The machine is on standby all the time. So it updates whenever it wants. In this occasion the machine was turned off for a couple of months, but the updates were not the "half release" updates. The list was .NET runtime, intel graphics drivers, some dynamic update support and the like. I was watching the machine all the time.
Funnily, dynamic updates support installation failed after all the kicking and screaming, and I didn't try. Maybe I'll look into it later.
Upgrade that PC's OS drive to a NVMe. Seriously. We manage thousands of PCs at work and ever since we got laptop models with NVMe drives, updates are a breeze with 6 ± 3 minutes of total downtime.
I'd rather teach my parents to use Linux instead. Updates will be a breeze with 3±2 minutes of total background work without any interruption and 30 seconds of occasional downtime.
I have no idea how you got to "Problem Exists Between Keyboard And Chair" given that I literally blamed the slow OS disk drive inside the computer based on thousands of data points on my end.
Hey, no, I don’t dispute your data points at all. A bog standard NVMe can handle ~1MIOPS these days, and it’s above and beyond what SATA SSDs can provide.
What I’m against is tolerating a bad OS design with more capable hardware and allowing Microsoft to worsen the experience. This is a pattern of Microsoft since forever.
Oh, that particular PC has no NVMe support anyway. I don’t know why that M.2 port is SATA only.
Especially when every other major OS can handle this more gracefully.

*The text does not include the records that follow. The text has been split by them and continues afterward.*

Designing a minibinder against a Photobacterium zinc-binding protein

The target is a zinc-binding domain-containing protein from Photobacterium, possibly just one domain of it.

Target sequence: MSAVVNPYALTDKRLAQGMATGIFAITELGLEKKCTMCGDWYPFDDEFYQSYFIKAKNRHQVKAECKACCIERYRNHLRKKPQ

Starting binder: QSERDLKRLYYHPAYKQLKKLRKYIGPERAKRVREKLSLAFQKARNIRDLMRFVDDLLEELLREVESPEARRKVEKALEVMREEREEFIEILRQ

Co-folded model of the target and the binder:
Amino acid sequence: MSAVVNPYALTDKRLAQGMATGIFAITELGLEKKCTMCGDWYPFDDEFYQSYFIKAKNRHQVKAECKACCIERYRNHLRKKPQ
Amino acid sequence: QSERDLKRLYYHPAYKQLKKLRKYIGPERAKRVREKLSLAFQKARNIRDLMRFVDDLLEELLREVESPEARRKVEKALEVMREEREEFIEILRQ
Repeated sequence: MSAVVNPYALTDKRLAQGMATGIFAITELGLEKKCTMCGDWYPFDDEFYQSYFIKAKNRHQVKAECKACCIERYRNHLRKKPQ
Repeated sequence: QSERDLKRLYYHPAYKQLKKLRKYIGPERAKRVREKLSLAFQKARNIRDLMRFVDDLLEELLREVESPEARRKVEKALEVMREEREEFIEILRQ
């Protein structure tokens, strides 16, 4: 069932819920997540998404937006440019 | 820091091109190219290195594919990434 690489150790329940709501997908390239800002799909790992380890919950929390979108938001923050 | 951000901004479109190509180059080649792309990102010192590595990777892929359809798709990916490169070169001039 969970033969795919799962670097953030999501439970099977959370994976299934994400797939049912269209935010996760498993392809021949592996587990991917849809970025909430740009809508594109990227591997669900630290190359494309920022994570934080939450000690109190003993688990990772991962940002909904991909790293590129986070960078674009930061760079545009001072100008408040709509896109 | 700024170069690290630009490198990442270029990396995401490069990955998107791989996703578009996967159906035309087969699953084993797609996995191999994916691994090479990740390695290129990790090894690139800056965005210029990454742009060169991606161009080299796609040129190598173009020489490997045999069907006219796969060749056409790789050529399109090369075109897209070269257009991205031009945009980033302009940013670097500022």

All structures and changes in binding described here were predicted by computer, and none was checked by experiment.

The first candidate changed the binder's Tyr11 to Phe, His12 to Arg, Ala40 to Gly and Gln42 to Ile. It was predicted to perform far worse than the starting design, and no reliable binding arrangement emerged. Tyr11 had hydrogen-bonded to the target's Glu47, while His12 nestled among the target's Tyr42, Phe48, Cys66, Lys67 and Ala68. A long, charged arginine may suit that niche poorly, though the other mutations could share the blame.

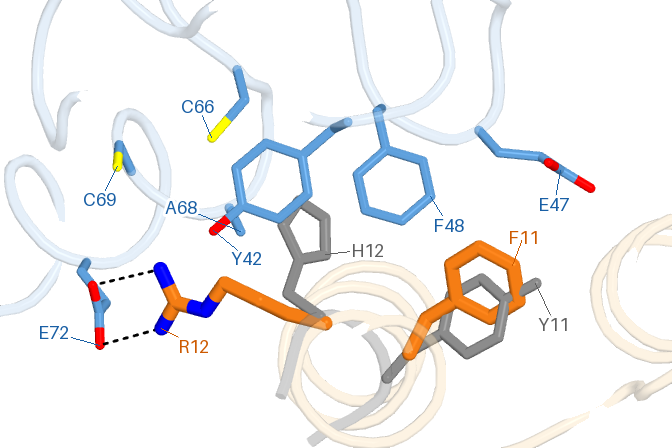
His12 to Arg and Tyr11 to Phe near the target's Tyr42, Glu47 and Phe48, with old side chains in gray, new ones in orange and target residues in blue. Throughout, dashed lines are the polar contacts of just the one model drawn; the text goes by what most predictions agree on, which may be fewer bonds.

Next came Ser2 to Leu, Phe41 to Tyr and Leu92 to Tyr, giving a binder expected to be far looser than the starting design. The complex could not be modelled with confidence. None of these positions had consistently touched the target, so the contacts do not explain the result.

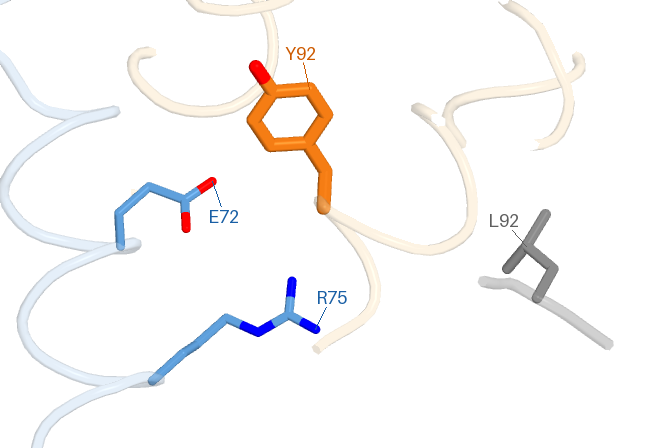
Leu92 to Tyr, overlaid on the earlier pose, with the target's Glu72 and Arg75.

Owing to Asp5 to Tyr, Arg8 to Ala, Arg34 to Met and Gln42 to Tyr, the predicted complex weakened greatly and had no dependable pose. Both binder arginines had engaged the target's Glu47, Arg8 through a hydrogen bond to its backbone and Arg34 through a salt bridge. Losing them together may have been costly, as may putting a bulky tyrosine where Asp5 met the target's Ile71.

I can version upgrade a fully loaded Debian installation in less than 6 minutes, reboot included, on a SATA disk, for example.
Also, while tangential, Windows providing the worst update experience, and calling Linux a major, mainstream OS superior in some ways feels unbelievable when I look back a decade.
Funnily, dynamic updates support installation failed after all the kicking and screaming, and I didn't try. Maybe I'll look into it later.